Items from a dataset:
-=-=-

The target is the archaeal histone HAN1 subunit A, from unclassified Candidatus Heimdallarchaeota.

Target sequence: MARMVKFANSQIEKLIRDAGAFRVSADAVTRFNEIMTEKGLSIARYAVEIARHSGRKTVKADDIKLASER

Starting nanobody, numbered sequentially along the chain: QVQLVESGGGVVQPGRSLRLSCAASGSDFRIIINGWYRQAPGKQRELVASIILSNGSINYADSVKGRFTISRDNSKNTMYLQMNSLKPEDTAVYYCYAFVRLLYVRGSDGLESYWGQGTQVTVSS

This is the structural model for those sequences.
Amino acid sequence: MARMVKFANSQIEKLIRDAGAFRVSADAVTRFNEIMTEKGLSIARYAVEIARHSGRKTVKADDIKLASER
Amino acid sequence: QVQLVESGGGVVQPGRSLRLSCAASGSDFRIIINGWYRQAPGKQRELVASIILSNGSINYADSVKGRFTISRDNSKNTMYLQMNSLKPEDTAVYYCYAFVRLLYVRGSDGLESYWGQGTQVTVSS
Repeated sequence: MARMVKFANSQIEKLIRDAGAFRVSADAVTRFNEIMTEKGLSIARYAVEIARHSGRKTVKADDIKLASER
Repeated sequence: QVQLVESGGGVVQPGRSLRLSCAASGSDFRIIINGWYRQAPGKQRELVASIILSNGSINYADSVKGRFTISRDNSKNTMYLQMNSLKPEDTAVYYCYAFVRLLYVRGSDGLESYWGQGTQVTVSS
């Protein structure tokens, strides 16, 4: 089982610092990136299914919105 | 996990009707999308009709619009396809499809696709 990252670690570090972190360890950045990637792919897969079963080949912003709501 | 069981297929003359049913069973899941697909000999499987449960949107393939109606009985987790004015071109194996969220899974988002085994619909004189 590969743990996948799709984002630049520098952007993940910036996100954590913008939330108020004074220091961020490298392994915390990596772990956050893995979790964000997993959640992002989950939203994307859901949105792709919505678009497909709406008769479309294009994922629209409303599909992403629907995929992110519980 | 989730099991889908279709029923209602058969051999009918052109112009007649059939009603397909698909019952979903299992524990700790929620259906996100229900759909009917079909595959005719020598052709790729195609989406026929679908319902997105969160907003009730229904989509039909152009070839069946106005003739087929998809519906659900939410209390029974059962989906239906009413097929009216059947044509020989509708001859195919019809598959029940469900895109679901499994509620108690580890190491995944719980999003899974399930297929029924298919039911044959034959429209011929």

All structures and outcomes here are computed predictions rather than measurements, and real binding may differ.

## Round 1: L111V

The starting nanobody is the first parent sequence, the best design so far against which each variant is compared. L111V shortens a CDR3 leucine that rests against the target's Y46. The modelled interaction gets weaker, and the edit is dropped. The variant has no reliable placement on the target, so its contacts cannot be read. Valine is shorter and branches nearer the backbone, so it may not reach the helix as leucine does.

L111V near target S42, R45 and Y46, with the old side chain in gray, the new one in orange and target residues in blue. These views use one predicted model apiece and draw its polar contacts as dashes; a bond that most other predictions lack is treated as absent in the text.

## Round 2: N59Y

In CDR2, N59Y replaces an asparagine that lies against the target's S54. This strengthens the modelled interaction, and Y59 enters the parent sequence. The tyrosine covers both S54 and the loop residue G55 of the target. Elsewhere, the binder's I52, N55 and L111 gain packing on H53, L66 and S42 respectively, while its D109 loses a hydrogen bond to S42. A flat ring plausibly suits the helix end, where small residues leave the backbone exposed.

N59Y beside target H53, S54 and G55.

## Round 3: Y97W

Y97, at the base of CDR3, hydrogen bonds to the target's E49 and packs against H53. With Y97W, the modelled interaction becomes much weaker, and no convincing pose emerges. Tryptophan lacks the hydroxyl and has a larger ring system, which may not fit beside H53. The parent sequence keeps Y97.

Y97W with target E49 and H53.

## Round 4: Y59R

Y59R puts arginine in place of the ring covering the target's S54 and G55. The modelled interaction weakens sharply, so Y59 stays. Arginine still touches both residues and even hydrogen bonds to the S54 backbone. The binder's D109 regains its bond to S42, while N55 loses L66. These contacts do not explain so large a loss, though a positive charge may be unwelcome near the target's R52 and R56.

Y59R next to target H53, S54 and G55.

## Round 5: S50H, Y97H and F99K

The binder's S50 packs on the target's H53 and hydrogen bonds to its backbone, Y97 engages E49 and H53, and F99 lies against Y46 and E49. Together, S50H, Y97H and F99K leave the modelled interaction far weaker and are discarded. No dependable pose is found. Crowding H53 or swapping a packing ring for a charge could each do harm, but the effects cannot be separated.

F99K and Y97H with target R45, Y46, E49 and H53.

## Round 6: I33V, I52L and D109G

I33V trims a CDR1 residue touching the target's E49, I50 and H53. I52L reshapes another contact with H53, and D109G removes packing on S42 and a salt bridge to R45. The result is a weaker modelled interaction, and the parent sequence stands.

-=-=-

**Task goal**
Start with the line above that contains "## Round 2: N59Y" and stop after the line that contains "## Round 3: Y97W". Output those lines exactly, and only those.

**Exercise solution**
## Round 2: N59Y

In CDR2, N59Y replaces an asparagine that lies against the target's S54. This strengthens the modelled interaction, and Y59 enters the parent sequence. The tyrosine covers both S54 and the loop residue G55 of the target. Elsewhere, the binder's I52, N55 and L111 gain packing on H53, L66 and S42 respectively, while its D109 loses a hydrogen bond to S42. A flat ring plausibly suits the helix end, where small residues leave the backbone exposed.

N59Y beside target H53, S54 and G55.

## Round 3: Y97W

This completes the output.